(Recorded data)
:::::

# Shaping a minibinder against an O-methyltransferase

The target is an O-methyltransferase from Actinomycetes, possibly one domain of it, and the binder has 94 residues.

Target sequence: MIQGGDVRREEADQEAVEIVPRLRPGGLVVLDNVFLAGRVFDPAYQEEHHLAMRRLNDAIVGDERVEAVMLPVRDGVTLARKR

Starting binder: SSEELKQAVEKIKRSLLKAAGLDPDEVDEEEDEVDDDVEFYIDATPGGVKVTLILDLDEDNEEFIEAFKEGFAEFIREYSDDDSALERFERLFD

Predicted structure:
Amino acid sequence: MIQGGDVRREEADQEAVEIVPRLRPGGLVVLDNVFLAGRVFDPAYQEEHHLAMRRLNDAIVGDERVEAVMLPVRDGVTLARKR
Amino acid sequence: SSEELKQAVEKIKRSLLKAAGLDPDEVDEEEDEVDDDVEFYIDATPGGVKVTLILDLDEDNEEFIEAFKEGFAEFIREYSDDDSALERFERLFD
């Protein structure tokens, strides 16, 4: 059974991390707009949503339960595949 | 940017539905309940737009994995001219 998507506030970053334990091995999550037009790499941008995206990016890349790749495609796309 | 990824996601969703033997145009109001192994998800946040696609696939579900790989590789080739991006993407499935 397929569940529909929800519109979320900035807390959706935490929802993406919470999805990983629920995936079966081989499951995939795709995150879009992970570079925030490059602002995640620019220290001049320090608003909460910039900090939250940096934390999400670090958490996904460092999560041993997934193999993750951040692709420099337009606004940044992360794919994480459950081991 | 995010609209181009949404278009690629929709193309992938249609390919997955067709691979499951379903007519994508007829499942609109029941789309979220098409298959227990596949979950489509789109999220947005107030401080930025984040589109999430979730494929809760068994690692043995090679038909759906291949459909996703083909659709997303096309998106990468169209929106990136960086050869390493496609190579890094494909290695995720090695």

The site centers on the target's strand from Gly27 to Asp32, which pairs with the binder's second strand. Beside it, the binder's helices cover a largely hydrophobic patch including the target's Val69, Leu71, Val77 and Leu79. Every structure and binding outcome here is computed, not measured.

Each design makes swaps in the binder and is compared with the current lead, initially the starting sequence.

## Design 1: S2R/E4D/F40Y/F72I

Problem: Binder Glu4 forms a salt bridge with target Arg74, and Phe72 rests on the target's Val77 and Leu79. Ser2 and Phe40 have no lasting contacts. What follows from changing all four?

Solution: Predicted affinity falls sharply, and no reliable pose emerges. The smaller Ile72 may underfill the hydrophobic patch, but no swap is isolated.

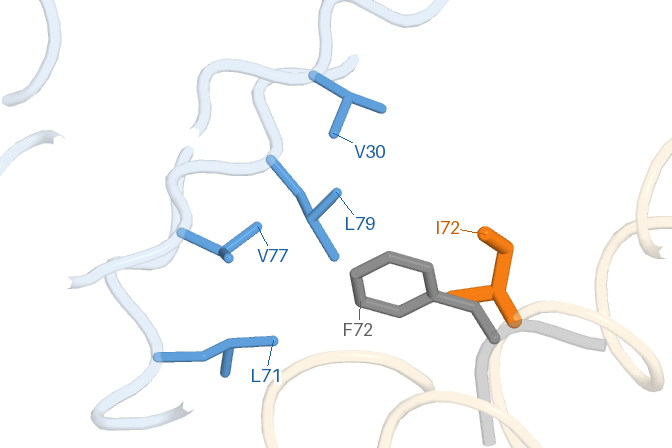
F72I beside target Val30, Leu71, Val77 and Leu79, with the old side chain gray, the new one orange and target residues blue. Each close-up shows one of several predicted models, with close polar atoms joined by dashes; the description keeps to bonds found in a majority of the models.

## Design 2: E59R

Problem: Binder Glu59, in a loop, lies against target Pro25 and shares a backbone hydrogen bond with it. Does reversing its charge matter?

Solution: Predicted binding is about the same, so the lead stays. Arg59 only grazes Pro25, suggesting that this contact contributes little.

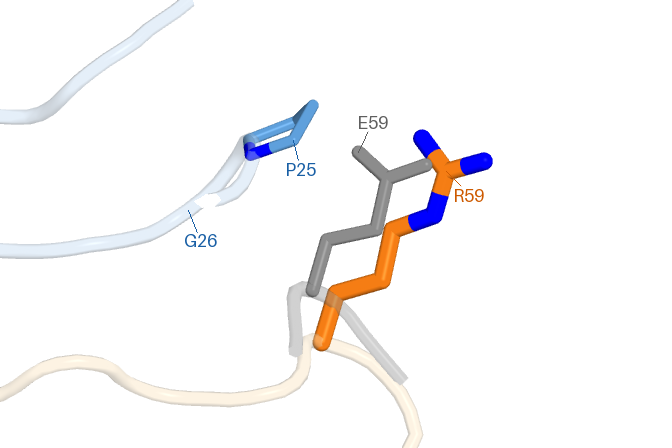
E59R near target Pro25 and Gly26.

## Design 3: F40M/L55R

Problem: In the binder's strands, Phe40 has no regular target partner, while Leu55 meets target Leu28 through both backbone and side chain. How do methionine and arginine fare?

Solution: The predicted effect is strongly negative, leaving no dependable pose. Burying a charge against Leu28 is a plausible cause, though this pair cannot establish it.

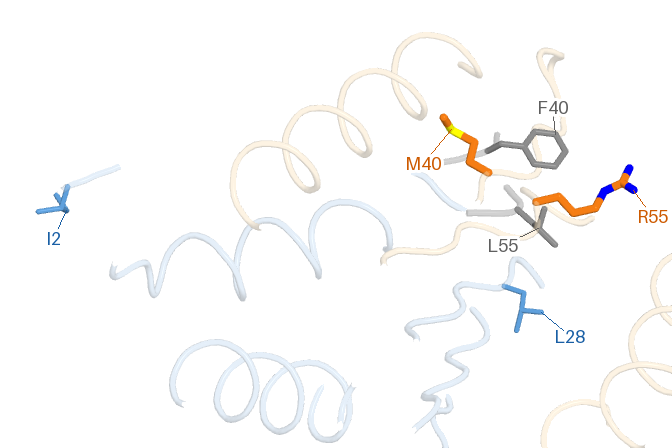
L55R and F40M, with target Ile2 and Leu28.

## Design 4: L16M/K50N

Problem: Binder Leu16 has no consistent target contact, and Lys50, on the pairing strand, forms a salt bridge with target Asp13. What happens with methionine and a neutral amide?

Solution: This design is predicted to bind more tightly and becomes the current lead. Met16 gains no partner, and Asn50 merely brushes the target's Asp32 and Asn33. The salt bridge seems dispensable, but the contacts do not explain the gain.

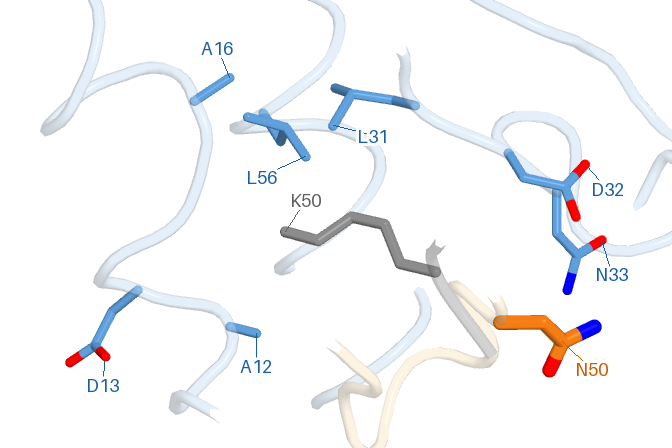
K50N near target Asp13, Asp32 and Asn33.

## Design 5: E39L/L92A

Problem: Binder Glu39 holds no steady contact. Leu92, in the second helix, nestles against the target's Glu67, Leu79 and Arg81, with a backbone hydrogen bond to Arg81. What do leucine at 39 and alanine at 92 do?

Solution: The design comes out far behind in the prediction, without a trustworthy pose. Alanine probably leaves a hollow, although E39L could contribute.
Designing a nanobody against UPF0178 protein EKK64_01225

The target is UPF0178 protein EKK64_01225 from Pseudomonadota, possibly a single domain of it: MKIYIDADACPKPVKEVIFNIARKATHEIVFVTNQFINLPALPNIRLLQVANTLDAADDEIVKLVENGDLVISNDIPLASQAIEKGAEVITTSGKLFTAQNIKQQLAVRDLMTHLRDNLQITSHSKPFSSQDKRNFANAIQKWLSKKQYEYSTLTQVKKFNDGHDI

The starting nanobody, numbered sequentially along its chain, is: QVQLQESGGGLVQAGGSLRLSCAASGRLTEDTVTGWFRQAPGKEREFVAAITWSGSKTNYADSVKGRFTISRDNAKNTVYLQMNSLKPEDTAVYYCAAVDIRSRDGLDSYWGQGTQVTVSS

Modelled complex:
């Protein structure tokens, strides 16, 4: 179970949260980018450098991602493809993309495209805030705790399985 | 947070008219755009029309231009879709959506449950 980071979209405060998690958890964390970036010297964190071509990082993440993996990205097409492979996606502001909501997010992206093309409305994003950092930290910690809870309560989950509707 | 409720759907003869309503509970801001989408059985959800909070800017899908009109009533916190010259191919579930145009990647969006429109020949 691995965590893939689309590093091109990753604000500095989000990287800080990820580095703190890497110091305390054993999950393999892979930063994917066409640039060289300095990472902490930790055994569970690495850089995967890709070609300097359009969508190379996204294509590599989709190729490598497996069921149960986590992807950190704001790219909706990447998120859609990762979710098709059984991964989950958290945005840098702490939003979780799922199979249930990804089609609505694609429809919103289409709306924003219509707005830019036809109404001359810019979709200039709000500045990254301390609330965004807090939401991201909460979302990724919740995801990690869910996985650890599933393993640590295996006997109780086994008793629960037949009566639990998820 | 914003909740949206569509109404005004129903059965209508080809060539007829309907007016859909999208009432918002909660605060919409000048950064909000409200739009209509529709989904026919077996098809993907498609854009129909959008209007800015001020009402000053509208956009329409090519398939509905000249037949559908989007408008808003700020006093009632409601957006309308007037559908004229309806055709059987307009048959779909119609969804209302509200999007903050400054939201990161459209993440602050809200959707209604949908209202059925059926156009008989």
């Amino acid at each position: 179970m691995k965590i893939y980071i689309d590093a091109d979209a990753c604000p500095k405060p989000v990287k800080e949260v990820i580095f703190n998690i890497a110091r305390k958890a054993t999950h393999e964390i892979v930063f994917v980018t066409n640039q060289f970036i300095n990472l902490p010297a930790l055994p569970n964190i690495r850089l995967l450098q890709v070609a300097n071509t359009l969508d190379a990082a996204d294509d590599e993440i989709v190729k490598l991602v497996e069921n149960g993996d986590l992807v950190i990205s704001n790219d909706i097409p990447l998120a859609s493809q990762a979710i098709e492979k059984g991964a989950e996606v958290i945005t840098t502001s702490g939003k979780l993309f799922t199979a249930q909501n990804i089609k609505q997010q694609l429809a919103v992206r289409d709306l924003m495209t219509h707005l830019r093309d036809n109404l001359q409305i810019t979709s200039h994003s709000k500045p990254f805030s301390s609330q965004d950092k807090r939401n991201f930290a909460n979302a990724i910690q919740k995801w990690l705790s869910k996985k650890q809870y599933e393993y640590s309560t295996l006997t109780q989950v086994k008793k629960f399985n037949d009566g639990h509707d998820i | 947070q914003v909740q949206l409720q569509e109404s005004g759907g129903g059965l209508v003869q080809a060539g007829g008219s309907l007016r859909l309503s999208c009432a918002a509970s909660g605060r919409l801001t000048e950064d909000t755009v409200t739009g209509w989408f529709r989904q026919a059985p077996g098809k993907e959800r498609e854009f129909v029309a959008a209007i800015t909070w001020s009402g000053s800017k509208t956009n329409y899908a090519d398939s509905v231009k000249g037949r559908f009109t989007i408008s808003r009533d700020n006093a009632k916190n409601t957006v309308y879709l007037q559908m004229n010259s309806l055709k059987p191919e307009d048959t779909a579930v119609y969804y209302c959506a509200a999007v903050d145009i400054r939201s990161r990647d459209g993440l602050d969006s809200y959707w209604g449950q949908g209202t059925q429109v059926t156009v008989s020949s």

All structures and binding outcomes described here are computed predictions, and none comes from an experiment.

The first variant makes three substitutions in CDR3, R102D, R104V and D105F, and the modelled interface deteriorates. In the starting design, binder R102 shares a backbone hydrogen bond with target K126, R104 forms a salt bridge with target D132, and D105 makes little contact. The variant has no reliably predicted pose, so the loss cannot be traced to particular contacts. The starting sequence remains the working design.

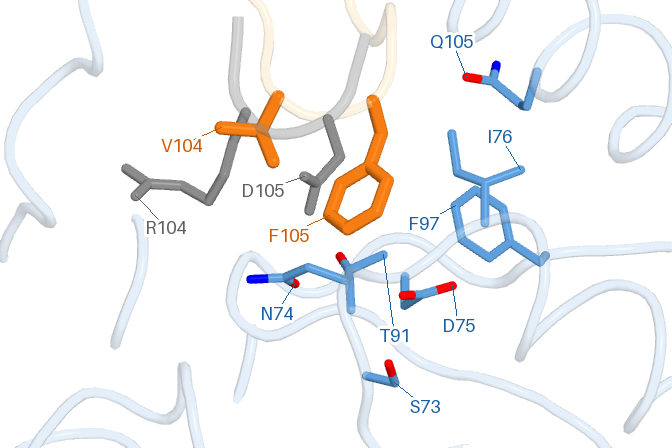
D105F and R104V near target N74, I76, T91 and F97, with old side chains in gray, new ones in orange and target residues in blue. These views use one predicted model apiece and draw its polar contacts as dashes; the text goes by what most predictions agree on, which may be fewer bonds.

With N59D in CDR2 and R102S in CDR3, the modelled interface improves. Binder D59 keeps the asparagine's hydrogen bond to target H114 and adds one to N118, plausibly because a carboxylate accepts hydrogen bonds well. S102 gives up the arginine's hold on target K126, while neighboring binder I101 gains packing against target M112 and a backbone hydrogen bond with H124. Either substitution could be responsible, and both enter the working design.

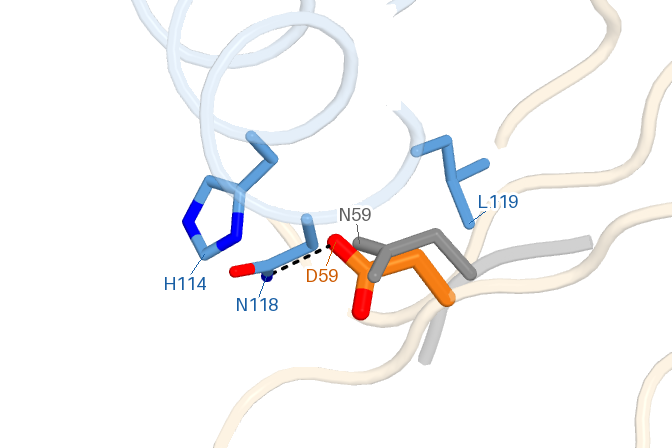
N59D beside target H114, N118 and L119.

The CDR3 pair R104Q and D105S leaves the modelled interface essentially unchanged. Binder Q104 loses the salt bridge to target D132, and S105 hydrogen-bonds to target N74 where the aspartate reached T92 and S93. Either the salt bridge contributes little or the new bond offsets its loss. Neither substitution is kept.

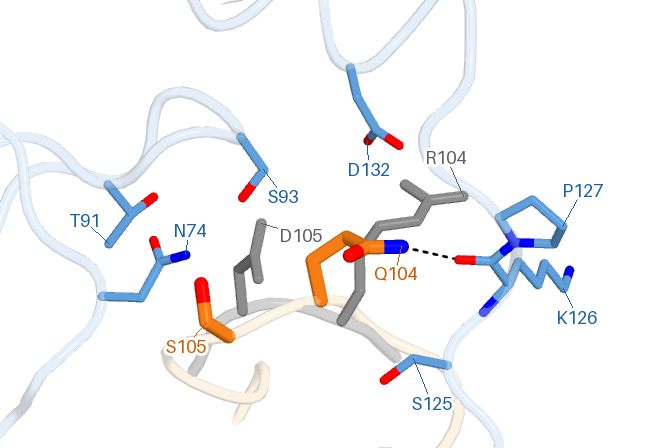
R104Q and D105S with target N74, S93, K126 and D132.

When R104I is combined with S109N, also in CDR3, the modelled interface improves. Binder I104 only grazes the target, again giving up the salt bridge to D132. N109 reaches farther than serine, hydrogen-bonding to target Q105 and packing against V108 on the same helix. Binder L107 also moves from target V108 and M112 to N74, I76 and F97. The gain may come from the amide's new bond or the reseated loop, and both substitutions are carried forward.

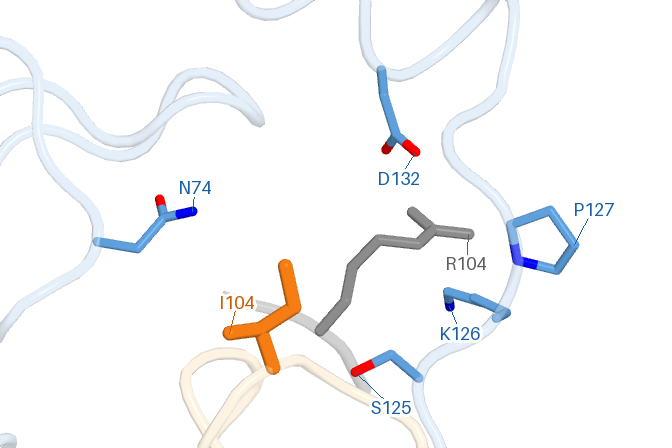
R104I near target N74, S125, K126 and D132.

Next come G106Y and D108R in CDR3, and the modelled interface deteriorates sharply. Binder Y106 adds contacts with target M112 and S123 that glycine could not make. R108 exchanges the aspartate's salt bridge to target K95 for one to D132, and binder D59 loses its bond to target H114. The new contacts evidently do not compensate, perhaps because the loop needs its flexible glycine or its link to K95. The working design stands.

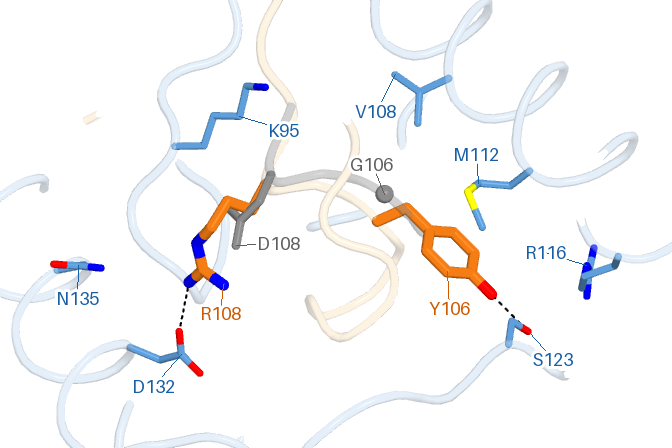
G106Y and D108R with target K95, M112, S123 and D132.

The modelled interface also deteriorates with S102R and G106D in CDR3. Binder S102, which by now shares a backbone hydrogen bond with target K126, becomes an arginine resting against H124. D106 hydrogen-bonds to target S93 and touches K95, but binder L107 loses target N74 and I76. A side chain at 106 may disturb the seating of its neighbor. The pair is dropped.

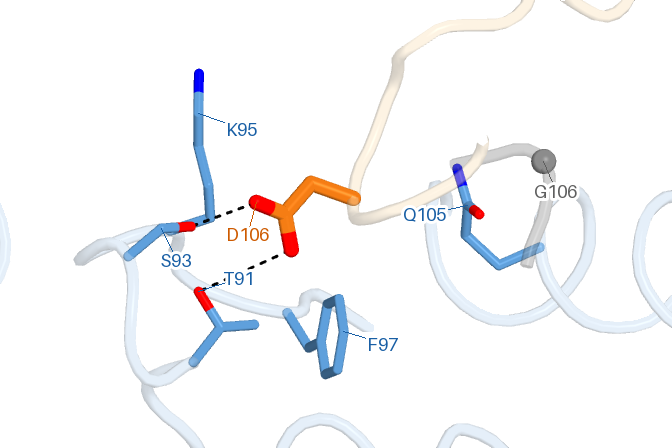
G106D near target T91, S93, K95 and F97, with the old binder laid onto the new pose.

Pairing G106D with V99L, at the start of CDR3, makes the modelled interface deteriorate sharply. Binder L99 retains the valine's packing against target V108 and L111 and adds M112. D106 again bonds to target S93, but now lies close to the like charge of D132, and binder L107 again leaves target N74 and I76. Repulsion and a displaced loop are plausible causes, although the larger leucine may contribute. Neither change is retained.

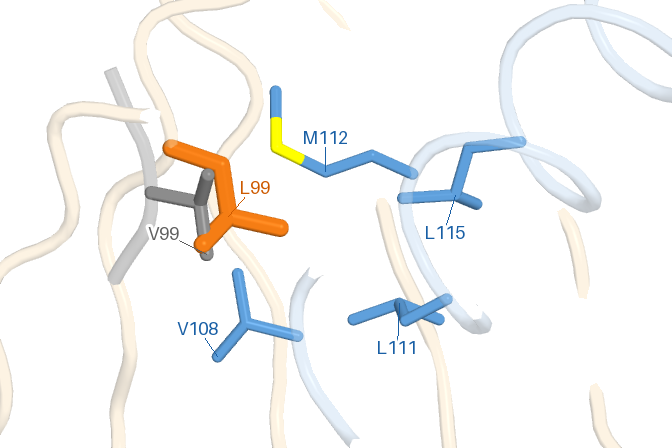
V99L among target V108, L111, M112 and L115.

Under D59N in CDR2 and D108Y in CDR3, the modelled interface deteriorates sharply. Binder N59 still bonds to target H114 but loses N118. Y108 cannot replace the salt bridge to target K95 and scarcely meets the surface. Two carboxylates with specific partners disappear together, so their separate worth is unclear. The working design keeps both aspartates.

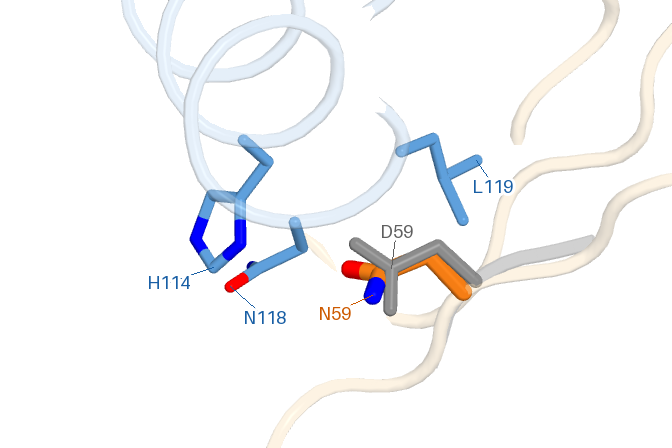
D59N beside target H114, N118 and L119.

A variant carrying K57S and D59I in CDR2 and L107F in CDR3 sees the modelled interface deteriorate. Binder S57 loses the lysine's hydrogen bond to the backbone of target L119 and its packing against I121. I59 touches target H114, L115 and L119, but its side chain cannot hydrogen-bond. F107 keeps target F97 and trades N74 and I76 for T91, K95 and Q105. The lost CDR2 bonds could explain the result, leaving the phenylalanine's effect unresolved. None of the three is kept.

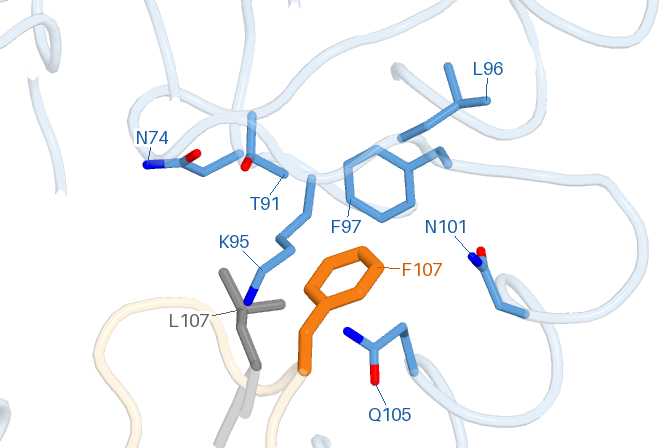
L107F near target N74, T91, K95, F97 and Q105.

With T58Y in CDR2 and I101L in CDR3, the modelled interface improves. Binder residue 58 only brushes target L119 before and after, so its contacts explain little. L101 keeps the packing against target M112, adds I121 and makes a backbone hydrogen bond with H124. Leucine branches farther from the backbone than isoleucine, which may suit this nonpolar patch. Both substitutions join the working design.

:::::

> Requirement
Among the entries above, take the line with "The modelled interface also", the line with "D59N beside target H114, N118 and L119.", and all the lines between them, and restate them word for word without pictures.

> Your response
The modelled interface also deteriorates with S102R and G106D in CDR3. Binder S102, which by now shares a backbone hydrogen bond with target K126, becomes an arginine resting against H124. D106 hydrogen-bonds to target S93 and touches K95, but binder L107 loses target N74 and I76. A side chain at 106 may disturb the seating of its neighbor. The pair is dropped.

G106D near target T91, S93, K95 and F97, with the old binder laid onto the new pose.

Pairing G106D with V99L, at the start of CDR3, makes the modelled interface deteriorate sharply. Binder L99 retains the valine's packing against target V108 and L111 and adds M112. D106 again bonds to target S93, but now lies close to the like charge of D132, and binder L107 again leaves target N74 and I76. Repulsion and a displaced loop are plausible causes, although the larger leucine may contribute. Neither change is retained.

V99L among target V108, L111, M112 and L115.

Under D59N in CDR2 and D108Y in CDR3, the modelled interface deteriorates sharply. Binder N59 still bonds to target H114 but loses N118. Y108 cannot replace the salt bridge to target K95 and scarcely meets the surface. Two carboxylates with specific partners disappear together, so their separate worth is unclear. The working design keeps both aspartates.

D59N beside target H114, N118 and L119.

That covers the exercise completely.